● Input data
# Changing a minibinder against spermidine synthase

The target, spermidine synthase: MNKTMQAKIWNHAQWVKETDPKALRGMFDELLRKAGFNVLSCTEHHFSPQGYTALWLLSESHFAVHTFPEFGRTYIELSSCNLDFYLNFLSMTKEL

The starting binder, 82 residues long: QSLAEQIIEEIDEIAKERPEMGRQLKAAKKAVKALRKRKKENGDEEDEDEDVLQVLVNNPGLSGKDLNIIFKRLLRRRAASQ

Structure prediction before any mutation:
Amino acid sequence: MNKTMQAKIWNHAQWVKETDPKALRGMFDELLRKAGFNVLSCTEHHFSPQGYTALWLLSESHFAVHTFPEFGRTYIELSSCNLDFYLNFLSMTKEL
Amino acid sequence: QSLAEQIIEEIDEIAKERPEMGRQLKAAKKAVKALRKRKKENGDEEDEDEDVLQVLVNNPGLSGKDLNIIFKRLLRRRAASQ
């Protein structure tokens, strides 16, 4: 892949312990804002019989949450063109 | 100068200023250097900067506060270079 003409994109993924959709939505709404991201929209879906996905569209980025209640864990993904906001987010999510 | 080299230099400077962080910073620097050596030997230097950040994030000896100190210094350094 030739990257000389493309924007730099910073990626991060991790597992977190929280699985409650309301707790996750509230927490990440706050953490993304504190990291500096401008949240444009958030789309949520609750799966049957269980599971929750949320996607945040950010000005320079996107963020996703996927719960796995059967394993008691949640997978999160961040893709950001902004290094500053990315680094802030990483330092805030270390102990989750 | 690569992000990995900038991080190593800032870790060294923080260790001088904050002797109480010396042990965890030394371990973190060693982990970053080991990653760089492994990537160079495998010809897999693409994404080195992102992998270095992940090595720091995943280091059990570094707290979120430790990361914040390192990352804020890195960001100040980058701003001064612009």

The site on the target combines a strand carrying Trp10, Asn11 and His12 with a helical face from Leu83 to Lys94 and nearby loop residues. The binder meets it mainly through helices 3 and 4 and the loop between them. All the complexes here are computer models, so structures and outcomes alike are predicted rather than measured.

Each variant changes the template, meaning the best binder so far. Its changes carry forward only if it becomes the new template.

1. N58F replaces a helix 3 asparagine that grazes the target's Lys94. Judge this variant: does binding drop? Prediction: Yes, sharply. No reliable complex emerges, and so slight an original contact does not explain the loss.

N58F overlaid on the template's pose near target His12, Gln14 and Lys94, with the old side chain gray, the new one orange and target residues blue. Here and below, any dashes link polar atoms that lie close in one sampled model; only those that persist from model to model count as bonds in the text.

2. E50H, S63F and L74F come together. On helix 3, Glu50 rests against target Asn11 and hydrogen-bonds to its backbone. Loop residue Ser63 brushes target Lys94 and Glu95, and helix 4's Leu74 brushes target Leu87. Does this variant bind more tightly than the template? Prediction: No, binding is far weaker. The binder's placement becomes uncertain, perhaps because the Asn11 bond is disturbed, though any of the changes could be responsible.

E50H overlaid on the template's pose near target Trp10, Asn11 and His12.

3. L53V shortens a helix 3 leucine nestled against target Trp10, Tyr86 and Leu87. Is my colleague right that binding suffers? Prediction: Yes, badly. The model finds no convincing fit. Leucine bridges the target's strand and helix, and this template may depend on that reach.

● Task statement
Look at the material above and copy, word for word, its lines from the first through the one containing "structure tokens, strides".

● Your solution
# Changing a minibinder against spermidine synthase

The target, spermidine synthase: MNKTMQAKIWNHAQWVKETDPKALRGMFDELLRKAGFNVLSCTEHHFSPQGYTALWLLSESHFAVHTFPEFGRTYIELSSCNLDFYLNFLSMTKEL

The starting binder, 82 residues long: QSLAEQIIEEIDEIAKERPEMGRQLKAAKKAVKALRKRKKENGDEEDEDEDVLQVLVNNPGLSGKDLNIIFKRLLRRRAASQ

Structure prediction before any mutation:
Amino acid sequence: MNKTMQAKIWNHAQWVKETDPKALRGMFDELLRKAGFNVLSCTEHHFSPQGYTALWLLSESHFAVHTFPEFGRTYIELSSCNLDFYLNFLSMTKEL
Amino acid sequence: QSLAEQIIEEIDEIAKERPEMGRQLKAAKKAVKALRKRKKENGDEEDEDEDVLQVLVNNPGLSGKDLNIIFKRLLRRRAASQ
């Protein structure tokens, strides 16, 4: 892949312990804002019989949450063109 | 100068200023250097900067506060270079 003409994109993924959709939505709404991201929209879906996905569209980025209640864990993904906001987010999510 | 080299230099400077962080910073620097050596030997230097950040994030000896100190210094350094 030739990257000389493309924007730099910073990626991060991790597992977190929280699985409650309301707790996750509230927490990440706050953490993304504190990291500096401008949240444009958030789309949520609750799966049957269980599971929750949320996607945040950010000005320079996107963020996703996927719960796995059967394993008691949640997978999160961040893709950001902004290094500053990315680094802030990483330092805030270390102990989750 | 690569992000990995900038991080190593800032870790060294923080260790001088904050002797109480010396042990965890030394371990973190060693982990970053080991990653760089492994990537160079495998010809897999693409994404080195992102992998270095992940090595720091995943280091059990570094707290979120430790990361914040390192990352804020890195960001100040980058701003001064612009």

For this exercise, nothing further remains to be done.